А Ниилиль будто только из Стихии вышла. Удивлялась всему, даже простой еде, трогала тонкими пальцами, изумленно округляла губы, «Ой!» и «Ах!» слетали с них каждую минуту. Привыкшая к жареному мясу без соли и специй и фруктам, она даже на хлеб смотрела так, будто это был подарок Стихий, а попробовав, и вовсе долго жмурилась, жуя по крошечному кусочку.
— Как странно!
Он учил ее новым словам и растекался от умиления, когда она повторяла их, схватывая правильное произношение. Учил, конечно, горскому диалекту, мешая со всеобщим, которого и сам изрядно понабрался, занимаясь делами людей за пределами Эфара.
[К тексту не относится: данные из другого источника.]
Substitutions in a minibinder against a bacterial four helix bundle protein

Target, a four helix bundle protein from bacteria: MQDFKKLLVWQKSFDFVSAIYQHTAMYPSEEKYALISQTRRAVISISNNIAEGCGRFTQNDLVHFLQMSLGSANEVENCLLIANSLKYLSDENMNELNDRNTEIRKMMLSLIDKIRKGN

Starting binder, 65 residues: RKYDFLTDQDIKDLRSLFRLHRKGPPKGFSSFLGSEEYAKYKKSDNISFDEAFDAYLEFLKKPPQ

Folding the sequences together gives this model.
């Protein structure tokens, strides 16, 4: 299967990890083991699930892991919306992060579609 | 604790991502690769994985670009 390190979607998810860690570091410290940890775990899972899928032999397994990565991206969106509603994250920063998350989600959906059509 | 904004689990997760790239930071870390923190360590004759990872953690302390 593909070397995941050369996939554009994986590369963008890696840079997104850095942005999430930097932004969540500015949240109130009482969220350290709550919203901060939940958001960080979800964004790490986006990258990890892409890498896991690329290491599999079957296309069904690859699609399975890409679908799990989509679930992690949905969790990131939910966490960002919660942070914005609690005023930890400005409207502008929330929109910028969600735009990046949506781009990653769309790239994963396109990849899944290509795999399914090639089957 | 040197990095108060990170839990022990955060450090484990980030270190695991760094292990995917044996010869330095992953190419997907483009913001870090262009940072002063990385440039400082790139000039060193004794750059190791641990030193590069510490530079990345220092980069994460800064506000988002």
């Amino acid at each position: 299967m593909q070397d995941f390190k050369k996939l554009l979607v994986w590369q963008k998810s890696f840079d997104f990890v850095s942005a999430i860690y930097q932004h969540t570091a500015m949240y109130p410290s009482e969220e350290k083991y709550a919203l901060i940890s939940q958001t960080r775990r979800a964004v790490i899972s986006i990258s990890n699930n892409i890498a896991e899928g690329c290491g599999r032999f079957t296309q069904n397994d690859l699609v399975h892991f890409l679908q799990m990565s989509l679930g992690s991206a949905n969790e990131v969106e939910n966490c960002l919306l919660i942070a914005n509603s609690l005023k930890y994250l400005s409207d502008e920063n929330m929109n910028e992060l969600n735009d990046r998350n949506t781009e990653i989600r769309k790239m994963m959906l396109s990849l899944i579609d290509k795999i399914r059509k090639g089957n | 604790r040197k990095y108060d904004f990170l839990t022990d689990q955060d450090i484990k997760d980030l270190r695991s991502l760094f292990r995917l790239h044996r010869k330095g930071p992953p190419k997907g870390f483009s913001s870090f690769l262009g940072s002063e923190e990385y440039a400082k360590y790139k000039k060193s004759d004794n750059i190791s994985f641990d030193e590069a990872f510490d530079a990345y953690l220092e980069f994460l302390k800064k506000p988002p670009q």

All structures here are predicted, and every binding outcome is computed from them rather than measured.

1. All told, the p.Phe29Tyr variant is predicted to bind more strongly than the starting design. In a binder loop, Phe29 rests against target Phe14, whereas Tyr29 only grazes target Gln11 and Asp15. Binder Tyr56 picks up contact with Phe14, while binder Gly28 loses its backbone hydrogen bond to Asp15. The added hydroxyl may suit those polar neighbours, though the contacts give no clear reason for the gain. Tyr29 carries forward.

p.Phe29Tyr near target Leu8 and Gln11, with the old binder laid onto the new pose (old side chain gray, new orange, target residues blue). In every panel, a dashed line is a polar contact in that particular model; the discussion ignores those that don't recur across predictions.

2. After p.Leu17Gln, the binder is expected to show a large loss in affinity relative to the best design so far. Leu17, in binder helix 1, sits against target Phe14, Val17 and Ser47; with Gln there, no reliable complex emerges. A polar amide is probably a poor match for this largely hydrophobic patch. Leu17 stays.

Потом научит обоим языкам, чтобы понимала все. Но сейчас главное, чтобы с людьми общаться могла, а не только слушать его ветра и звон своих вод.
— Так много всего… Голова кругом, — смеялась она, но спрашивала и спрашивала, не уставая. Только однажды посерьезнела:
— А Эфар на меня до сих пор злится?
Он вздохнул, погладил ее солнечные кудри:
— Эфара больше нет, сердце мое.
— Как — нет? — заморгала Ниллиль. — Он же… Такой старый и сильный! Ой… Неужели с ним что-то случилось? А Акмал?
— Я убил его на поединке. Акмал жива, приглядывает за людьми. Она тоже долго спала, хоть и не так долго, как ты. Уснула на две тысячи лет, пропустила и Искажение Стихий, и Исцеление… Многое пропустила, теперь вот наверстывает, бродит по Эфару, напитывает землю силой.